Rather than trying to meddle in her life or have para-social relationships with future in-laws and future son-in-laws, I’m allowed to lay in her bed and watch her study at her desk. She’s a beautiful child and of course I know I am biased because she is mine. But I lay there and I look at her, and I see her profile with her blue-blocking glasses perched on her beautiful nose. She’s always working on her schoolwork, and perfecting the presentations and making sure she presents her best work. I’m proud to say she’s one of the top students in her class, which I’m still puzzled about because not once have I asked her to do that. In fact during elementary school when the students were allowed to test into the higher spanish and math, I did not sign her up because I didn’t want my former preemie 28 weeker to be stressed. But she ended up in those classes anyway just through her performance. But I get to lay there and watch her study. She’ll ask me questions here and there, and smile at me. But I get to hear her quiet mutterings and comments to herself. She is one of those, very chatty to herself. She sings in the bathroom. She talks to herself at times. And two nights ago, the fourteen year old who now knows she can wear a shade of lipstick and pull an outfit together and wow some speech judges – had in her imagination already told her same-age law-school boyfriend that he’d have to wait for her at Yale Law because she had to go to fellowship and live in a flat in London. So she has been dreaming too along with me, about the future. But I’m glad now that it’s an amorphous person that does not have a name yet. Just a fuzzy thought it the back of her mind.

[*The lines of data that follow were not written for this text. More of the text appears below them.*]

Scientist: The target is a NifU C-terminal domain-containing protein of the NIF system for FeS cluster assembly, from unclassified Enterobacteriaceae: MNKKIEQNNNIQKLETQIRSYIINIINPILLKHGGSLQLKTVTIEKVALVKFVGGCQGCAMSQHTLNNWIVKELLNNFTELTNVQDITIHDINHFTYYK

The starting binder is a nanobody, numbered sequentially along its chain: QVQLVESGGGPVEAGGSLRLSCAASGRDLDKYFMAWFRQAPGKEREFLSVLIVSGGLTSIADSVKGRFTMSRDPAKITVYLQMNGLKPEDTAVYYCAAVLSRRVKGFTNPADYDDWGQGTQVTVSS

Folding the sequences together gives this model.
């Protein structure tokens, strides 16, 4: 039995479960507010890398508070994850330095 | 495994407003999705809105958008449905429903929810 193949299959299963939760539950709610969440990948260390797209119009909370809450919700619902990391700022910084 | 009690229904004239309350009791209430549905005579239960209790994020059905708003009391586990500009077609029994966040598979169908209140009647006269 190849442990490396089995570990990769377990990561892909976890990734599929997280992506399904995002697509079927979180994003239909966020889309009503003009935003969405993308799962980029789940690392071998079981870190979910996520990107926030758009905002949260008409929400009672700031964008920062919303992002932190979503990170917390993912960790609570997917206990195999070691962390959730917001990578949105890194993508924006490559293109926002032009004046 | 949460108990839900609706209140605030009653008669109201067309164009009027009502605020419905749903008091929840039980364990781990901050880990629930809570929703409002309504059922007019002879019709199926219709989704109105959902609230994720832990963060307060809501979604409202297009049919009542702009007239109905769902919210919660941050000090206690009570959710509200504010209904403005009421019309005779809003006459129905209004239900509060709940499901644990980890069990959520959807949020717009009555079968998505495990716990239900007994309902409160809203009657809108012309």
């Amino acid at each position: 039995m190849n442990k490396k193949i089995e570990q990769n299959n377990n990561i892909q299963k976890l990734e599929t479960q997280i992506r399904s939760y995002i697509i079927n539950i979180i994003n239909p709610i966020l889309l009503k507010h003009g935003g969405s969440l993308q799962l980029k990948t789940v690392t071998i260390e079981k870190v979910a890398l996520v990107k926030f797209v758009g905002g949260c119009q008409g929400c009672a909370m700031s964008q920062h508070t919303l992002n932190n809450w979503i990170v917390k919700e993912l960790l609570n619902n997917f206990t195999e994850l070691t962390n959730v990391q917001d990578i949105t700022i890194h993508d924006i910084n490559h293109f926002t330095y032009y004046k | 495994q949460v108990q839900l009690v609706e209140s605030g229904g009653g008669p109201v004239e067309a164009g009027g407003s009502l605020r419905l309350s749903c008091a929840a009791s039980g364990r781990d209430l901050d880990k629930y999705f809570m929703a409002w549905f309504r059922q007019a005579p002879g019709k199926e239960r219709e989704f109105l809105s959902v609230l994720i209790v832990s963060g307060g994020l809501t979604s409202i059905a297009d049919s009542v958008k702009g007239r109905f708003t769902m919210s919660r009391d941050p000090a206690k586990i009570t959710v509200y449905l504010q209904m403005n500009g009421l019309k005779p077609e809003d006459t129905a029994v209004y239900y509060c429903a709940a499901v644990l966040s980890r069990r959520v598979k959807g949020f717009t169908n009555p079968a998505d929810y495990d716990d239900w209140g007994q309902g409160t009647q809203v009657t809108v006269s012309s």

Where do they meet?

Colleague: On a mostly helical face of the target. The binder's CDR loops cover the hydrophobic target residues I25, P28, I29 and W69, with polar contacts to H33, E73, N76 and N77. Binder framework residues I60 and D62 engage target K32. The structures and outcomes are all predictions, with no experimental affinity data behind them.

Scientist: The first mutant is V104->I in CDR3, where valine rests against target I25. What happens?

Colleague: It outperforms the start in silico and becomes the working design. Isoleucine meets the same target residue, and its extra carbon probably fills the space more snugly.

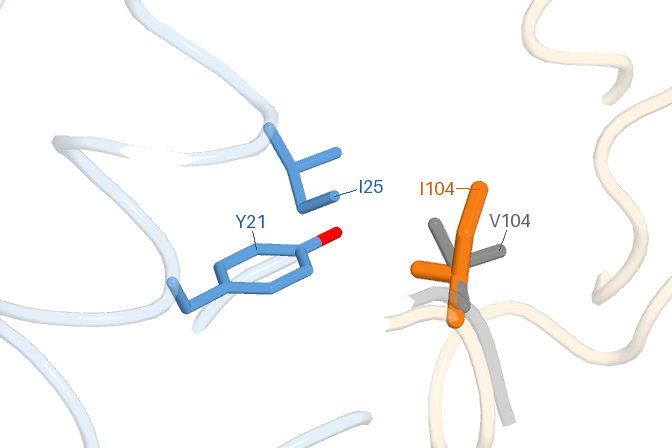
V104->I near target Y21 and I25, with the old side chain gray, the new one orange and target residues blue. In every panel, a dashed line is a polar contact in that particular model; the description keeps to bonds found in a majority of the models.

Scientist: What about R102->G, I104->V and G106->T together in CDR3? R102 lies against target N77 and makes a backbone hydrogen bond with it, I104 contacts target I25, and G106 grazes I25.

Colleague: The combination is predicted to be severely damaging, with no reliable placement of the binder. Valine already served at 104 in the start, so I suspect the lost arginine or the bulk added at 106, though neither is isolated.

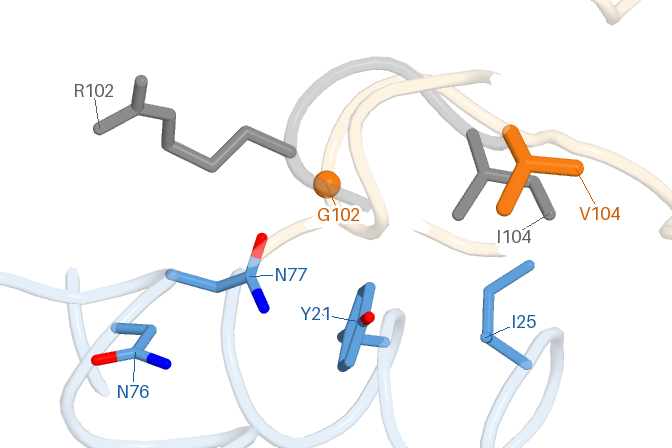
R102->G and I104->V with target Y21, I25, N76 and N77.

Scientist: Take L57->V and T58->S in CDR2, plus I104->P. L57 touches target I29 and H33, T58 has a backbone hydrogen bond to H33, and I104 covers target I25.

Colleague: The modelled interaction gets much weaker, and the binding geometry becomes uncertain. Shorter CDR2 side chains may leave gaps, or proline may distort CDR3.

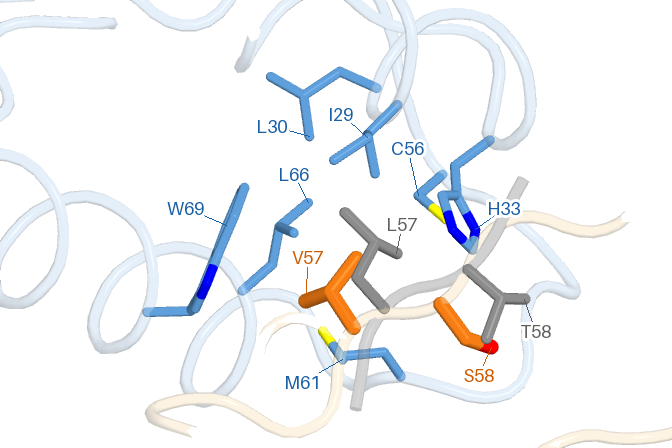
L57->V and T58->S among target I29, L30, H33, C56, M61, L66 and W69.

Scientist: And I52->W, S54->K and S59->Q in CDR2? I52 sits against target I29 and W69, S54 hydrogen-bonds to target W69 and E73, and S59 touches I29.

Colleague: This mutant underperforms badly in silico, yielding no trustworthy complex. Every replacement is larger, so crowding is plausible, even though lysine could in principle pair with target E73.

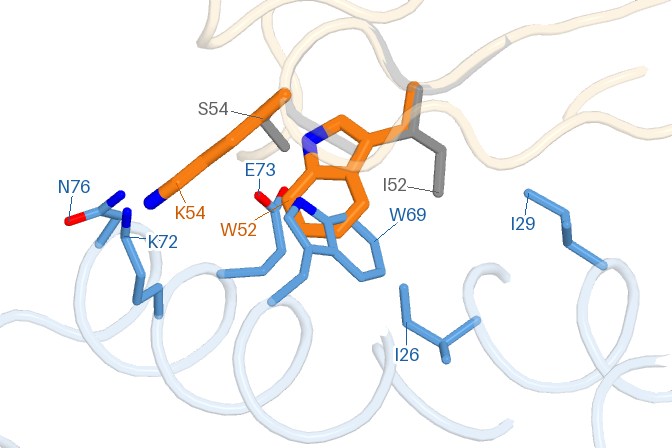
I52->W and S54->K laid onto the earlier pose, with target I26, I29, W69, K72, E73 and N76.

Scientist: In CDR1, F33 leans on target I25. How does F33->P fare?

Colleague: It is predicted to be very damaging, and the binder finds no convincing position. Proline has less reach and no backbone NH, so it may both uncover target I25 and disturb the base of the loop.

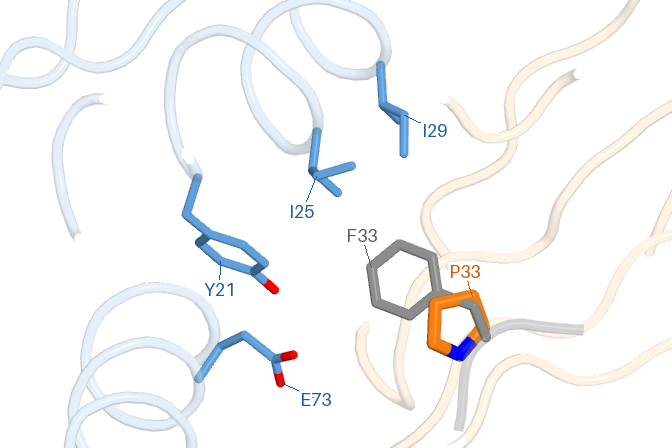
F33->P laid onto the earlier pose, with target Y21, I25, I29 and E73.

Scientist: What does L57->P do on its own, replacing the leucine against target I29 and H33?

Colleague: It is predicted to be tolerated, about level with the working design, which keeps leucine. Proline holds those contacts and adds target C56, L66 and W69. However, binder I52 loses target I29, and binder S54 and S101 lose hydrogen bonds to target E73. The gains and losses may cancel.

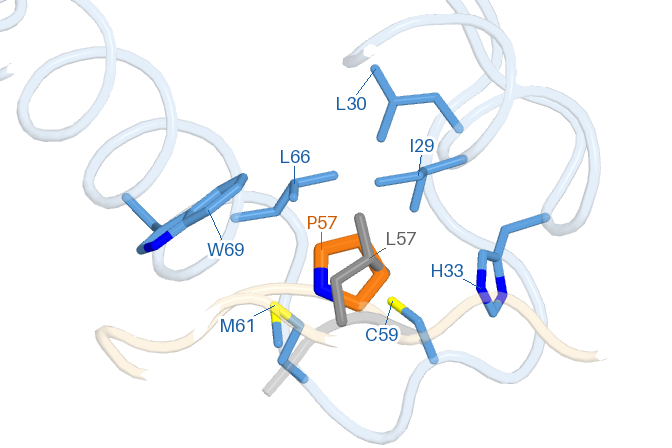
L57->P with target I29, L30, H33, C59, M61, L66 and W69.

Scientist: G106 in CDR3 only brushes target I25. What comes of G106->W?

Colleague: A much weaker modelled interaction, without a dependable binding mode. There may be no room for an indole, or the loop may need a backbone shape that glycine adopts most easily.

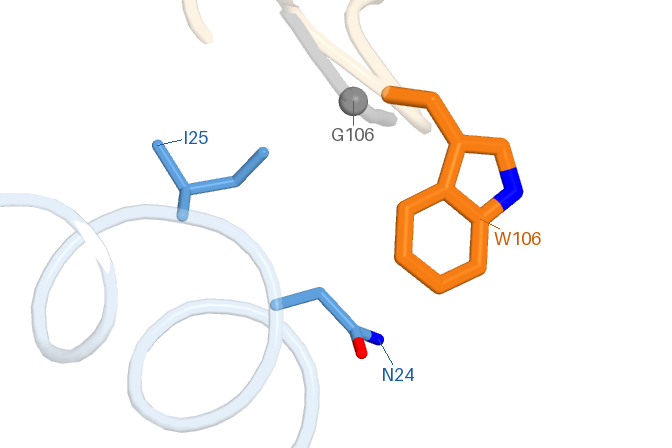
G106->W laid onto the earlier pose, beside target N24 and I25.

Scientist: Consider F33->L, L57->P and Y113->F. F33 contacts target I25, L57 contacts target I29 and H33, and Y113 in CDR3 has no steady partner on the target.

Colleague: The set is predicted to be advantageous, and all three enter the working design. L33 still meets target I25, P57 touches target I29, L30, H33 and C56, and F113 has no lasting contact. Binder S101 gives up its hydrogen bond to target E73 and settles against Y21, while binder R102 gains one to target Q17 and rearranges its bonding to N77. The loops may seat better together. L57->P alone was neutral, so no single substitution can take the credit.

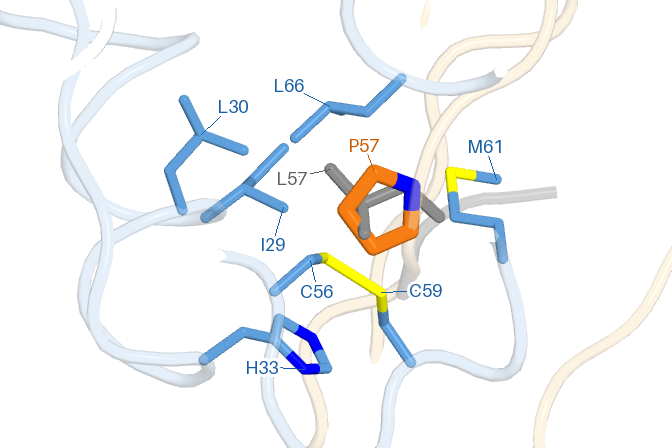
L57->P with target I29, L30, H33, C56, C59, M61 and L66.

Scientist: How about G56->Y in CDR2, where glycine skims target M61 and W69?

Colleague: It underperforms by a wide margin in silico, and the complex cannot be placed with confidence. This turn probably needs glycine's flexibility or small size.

So we are firmly at fourteen and she turned to me yesterday and I told her I was done with my musings and imaginations about her future husband. And she looked at me with wise eyes and said, “That is good mommy. You told me I can’t date anyway until after my SATs.” She’s got better things to do. But I’m so happy we got to go shopping again for shoes and she looked beautiful at her speech tournament. I’ve realized that she’s very picky about friends and likely about future romantic interests. And I’m so proud of her for that. She won’t settle for just anyone and doesn’t encourage others to pay attention to her in that way. She just wants to preview what it would be like to be a “fancy lawyer lady.”
So I’m lucky, inordinately lucky. My department has moved on. Our family has moved on from our family’s pseudo Kdrama (although in the back of my mind it was just a weird coming of circumstance that I think they’ll meet again in a decade by accident). And I’m still here happy to be a general pediatrician and get to do clean air work. I get to be the mother of two great teenagers, and a 14-year-old who likes to go shopping with me. And I get to be with you dear reader on my blog. Oops, she’s coming down the stairs. Let me sign off!